Meditazione e immersioni

La maggior parte dei subacquei sperimenta stati di tensione prima o nel corso di un’immersione. Questo è del tutto normale: ci tuffiamo in un mondo che non ci appartiene, dove molte cose possono andare male. I principianti spesso si sentono inadeguati o insicuri tra subacquei più esperti, e al tempo stesso hanno paura di ammetterlo.

L’ansia non riguarda però solo i principianti, ma anche i subacquei esperti. A volte basta avere mal di mare mentre si raggiunge il punto di immersione, o che sia trascorso molto tempo dall’ultima immersione. Inoltre, i momenti prima di un tuffo possono essere concitati, soprattutto se ci si trova in un gruppo numeroso. Tutti devono sbrigarsi: indossare le attrezzature, controllare quelle del compagno, assicurarsi che gli erogatori funzionino correttamente. Poi è il momento di entrare in acqua ma, se la barca balla, è più facile a dirsi che a farsi. Quando finalmente il gruppo è riunito, bisogna scendere sotto la superficie. Dopo tutto, nessuno vuole essere quel subacqueo solitario che galleggia come un tappo di sughero mentre gli altri aspettano con impazienza qualche metro più sotto.

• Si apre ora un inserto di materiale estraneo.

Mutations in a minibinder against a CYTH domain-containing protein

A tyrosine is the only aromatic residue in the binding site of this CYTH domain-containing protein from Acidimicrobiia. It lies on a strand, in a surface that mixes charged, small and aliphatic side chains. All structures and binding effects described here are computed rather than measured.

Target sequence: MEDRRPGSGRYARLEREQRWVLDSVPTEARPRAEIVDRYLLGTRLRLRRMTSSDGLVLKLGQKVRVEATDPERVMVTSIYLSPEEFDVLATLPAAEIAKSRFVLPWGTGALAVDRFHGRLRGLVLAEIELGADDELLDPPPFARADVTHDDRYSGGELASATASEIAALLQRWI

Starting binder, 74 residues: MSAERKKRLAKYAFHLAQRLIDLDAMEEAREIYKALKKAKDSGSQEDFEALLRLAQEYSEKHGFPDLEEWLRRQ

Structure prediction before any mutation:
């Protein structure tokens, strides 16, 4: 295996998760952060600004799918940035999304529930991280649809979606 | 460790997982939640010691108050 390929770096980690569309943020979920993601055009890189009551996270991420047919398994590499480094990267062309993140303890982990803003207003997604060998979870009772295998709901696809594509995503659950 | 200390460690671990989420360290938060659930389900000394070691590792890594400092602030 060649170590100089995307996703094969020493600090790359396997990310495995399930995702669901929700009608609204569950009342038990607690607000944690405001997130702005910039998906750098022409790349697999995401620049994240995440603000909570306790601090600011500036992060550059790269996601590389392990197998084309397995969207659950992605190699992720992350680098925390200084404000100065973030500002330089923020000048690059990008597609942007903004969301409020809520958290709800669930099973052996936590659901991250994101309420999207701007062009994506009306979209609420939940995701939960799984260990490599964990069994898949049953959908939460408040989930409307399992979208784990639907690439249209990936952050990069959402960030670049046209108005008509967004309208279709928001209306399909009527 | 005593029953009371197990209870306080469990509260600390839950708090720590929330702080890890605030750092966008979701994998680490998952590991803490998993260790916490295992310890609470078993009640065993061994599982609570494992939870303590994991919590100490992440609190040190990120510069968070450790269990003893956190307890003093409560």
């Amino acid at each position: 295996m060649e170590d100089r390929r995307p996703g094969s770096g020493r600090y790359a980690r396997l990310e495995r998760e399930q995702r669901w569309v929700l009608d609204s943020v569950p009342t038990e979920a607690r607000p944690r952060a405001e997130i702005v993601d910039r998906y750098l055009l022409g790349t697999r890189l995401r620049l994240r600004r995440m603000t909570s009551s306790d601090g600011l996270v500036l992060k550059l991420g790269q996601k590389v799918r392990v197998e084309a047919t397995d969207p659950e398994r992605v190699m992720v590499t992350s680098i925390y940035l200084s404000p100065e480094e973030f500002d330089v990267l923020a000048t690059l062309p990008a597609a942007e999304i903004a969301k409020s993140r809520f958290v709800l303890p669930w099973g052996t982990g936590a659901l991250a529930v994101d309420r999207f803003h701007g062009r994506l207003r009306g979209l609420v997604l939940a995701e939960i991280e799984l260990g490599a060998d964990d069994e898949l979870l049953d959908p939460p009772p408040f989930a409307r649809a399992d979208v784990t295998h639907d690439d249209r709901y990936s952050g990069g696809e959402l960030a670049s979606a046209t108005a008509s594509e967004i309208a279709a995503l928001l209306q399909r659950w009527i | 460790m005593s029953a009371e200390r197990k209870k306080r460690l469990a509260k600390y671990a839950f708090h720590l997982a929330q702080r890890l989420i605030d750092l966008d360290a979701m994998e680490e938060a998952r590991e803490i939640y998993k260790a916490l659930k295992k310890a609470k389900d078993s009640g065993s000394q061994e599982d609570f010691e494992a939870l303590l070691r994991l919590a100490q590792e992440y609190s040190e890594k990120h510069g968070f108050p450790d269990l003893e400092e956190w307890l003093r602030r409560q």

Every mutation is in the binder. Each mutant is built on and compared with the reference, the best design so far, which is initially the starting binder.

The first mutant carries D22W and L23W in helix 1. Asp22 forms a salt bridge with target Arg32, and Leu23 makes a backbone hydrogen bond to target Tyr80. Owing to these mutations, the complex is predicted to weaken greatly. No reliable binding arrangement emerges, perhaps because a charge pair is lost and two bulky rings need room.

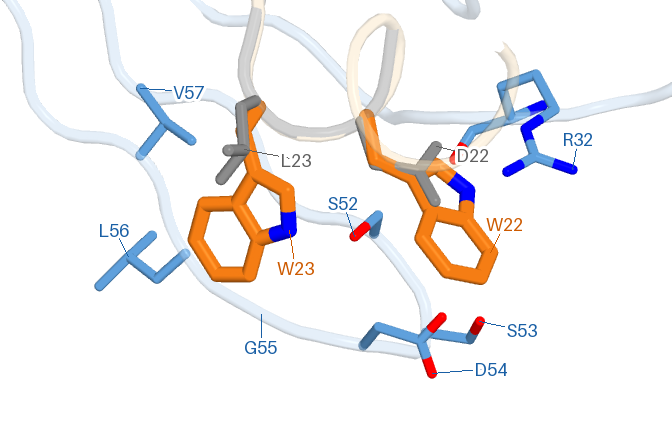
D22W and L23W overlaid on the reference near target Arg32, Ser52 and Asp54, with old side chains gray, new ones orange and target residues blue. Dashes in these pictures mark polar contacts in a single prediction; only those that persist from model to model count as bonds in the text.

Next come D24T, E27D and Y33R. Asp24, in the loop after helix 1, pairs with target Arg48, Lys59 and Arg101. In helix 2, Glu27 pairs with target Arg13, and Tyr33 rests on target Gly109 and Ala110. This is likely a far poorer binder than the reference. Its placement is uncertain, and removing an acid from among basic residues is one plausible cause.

Ciascuna di queste fasi può essere motivo di stress per i subacquei meno esperti, e questo ancora prima che inizi l’immersione. Un po’ di tensione non fa male: è parte delle emozioni della subacquea e può anzi essere buona cosa, ci rende attenti e più presenti al momento. Ma se quel po’ di tensione diventa paura venti metri sotto la superficie, è facile che si trasformi in panico. Il panico uccide i subacquei.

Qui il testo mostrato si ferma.